傅临江端着红糖水的手顿住了,眼底闪过一丝异色。
“她每天在外面拼杀,推着我们所有人往前走。我们现在最应该做的,就是齐心协力伺候好她,然后用自己最大的能力去保护她,而不是像一群争宠的废物一样,一直在拖后腿,一直让她来保护我们!”
这番话振聋发聩。
陆云深低下了头,拳头松开了。
陆风浅垂下眼帘,看着自己面前的水杯,不知道在想什么。
沈肆吃惊地看着江澈。
他慢慢收回手,眼底的猩红褪去,取而代之的是浓浓的不解。
他绕过茶几,走到江澈面前,压低声音,用只有两个人能听见的音量质问:“江澈,我们说好的,先解决苏清让和谢烬。你怎么出尔反尔?”
江澈看着他,眼神怜悯而清醒。
他同样压低声音,说了一句让沈肆彻底破防的话。
“你以为我们联手除掉他们,你就能独占她?不,你只会让她觉得你是个不可控的麻烦。等她厌烦了这种无休止的内耗,她会把我们全部扔出去,然后换一批更听话、更省心的狗。”

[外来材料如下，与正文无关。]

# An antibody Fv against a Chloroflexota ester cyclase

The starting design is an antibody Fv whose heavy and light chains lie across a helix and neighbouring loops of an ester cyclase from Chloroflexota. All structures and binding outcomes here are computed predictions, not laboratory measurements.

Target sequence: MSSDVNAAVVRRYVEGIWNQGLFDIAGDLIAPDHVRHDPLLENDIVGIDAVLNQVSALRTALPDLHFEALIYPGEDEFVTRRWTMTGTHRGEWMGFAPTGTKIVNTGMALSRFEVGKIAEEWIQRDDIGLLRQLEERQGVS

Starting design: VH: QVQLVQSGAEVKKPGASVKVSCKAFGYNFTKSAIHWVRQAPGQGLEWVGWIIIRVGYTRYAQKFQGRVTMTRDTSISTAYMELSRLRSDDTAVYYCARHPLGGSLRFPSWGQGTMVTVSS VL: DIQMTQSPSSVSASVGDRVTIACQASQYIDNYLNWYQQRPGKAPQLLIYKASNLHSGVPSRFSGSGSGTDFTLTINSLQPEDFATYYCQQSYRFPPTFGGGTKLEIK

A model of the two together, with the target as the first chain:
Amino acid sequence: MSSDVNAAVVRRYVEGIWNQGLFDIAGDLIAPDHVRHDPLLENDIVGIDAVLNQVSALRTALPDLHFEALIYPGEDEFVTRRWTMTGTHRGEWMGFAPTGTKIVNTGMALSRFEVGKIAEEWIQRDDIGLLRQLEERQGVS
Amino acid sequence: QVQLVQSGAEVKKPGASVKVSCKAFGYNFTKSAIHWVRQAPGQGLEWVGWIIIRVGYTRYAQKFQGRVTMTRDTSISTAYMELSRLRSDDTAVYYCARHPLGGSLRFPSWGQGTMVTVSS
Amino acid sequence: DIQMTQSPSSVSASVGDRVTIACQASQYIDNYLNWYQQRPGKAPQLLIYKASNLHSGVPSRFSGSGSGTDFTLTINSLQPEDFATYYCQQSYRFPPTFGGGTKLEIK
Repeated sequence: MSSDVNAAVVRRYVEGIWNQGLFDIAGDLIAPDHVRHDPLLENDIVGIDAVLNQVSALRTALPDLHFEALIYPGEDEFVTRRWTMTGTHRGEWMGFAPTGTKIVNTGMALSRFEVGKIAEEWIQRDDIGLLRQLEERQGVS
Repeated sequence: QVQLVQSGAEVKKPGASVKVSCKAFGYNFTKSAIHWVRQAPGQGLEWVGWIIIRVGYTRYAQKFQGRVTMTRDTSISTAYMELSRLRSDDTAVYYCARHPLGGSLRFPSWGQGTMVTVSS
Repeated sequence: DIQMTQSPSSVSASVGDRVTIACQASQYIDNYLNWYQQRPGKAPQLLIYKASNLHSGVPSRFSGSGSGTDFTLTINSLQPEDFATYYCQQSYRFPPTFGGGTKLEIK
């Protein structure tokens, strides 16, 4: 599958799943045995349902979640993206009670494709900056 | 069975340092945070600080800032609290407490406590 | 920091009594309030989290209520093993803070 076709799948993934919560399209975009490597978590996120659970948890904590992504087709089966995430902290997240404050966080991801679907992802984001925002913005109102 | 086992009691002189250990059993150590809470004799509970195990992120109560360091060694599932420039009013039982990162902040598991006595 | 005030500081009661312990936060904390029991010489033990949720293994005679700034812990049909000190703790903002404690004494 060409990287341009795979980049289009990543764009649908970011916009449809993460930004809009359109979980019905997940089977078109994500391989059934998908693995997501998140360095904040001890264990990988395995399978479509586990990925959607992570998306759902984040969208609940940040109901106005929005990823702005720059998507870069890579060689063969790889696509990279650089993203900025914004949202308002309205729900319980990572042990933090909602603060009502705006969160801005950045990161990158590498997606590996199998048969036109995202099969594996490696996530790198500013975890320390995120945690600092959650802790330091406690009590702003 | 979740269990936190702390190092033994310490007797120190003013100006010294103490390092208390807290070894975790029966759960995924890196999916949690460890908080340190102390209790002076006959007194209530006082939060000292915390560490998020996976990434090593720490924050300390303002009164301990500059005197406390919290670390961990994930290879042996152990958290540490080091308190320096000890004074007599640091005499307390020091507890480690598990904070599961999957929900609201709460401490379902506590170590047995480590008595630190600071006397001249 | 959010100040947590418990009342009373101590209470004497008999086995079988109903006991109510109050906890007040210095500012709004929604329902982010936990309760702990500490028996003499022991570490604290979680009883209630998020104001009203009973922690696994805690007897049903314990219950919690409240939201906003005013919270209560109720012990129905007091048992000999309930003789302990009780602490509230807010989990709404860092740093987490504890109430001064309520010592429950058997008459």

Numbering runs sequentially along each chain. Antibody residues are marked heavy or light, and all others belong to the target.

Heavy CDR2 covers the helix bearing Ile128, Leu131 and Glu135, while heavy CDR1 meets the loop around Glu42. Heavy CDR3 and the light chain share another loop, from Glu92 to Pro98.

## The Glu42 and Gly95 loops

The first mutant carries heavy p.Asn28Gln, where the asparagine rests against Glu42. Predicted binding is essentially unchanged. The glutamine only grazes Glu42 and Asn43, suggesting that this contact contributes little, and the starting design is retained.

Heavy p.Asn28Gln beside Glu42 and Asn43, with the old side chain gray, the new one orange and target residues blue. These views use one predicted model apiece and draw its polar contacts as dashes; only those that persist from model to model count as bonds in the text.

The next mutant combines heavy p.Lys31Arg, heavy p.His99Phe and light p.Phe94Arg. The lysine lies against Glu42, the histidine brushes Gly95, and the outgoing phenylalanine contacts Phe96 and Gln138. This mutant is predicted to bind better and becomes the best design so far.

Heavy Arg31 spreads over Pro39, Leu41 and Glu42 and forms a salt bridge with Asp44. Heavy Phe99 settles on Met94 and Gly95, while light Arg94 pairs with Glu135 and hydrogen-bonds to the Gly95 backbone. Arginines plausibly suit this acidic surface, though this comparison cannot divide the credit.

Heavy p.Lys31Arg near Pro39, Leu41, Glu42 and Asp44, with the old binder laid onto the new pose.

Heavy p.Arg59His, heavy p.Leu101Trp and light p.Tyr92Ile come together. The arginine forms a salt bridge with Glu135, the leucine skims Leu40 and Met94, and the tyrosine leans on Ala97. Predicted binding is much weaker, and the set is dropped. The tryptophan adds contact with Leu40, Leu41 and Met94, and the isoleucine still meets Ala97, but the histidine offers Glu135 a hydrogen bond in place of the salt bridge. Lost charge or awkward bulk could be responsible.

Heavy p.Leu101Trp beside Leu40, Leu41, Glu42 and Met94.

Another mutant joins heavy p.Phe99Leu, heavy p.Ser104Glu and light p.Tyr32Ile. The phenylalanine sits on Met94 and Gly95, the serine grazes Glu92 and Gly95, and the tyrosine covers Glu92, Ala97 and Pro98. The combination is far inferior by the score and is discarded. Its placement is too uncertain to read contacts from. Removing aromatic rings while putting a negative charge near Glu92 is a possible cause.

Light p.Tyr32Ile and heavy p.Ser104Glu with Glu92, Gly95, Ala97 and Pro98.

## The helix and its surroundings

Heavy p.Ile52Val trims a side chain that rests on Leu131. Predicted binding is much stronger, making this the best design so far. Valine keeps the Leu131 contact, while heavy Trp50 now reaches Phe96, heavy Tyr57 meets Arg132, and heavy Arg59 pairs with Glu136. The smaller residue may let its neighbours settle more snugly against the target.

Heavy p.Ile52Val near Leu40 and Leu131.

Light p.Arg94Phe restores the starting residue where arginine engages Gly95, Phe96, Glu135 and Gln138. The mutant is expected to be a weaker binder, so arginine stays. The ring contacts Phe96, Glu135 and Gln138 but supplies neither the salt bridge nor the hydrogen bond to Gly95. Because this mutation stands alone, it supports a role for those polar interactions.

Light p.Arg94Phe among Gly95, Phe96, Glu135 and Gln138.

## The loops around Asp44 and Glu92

江澈盯着沈肆的眼睛,“比起做一条随时会被遗弃的疯狗,不如做最有用、最让她离不开的家犬。你想被赶出去吗?”
沈肆瞳孔骤缩。
他想起了刚才谢烬发狂砸碎家具时,祝今宵眼底闪过的那一丝烦躁。
他太害怕被抛弃了,变异体的本能让他极度缺乏安全感。
沈肆沉默了。
他默默退后两步,像个做错事的孩子一样揪住卫衣下摆,不再吭声。
系统疯狂播报:【检测到目标沈肆‘病娇独占欲’转化为‘卑微求生欲’,心动值+30000!当前余额1,216,900点!】
第一个出来响应江澈的人,是苏清让。
虽然他一直看这个高智商学弟不顺眼,但他不得不承认,江澈的话一针见血。
苏清让推了推眼镜,将温水端起来抿了一口,语气恢复了惯有的温和:“江澈说得对。每天斗来斗去,想方设法地博取关注,确实太累了。而且,宵宵也不喜欢麻烦。”
他是个聪明人。
既然江澈把话说开了,他自然懂得顺坡下驴,以退为进。
陆云深抓了抓头发,烦躁地问:“不斗了,那你们说怎么办?总不能大家一起上吧?”
江澈重新拿起那张A4纸,翻到背面,上面画着一个规则的排班表。
“你们看过宫斗剧吗?”
众人愣住。
“做绿头牌。”江澈抛出了他的终极解决方案,“翻牌子。”
傅临江一口红糖水差点喷出来。
他放下杯子,看江澈的眼神像在看一个外星人:“你认真的?”
“这是目前最科学、最高效的资源分配方式。”江澈面不改色,“白天,大家各司其职。
陆云深陆风浅负责安保和体力活;苏清让负责医疗和后勤;傅临江负责情报和技术支持;沈肆和谢烬作为机动战力;我负责统筹全局和数据分析。
我们集体伺候她,为她提供最高质量的生存保障。”
“至于晚上——”江澈停顿了一下,目光扫过众人,“把选择权交给她。她想翻谁的牌子,就翻谁的牌子。没被翻到的,不许闹事,不许争宠,更不许暗中下绊子。”
客厅里再次陷入沉默。
这群在末世前都是S大的天之骄子们,此刻竟然在认真思考“做绿头牌”的可行性。
陆风浅坐在沙发上,突然对着陆云深一阵挤眉弄眼,双手还比划了几个复杂的动作。
陆云深看了一会儿,精准翻译了弟弟的哑语:“风浅问,那万一宵宵连续一个星期,甚至一个月,只翻一个人的牌子怎么办?”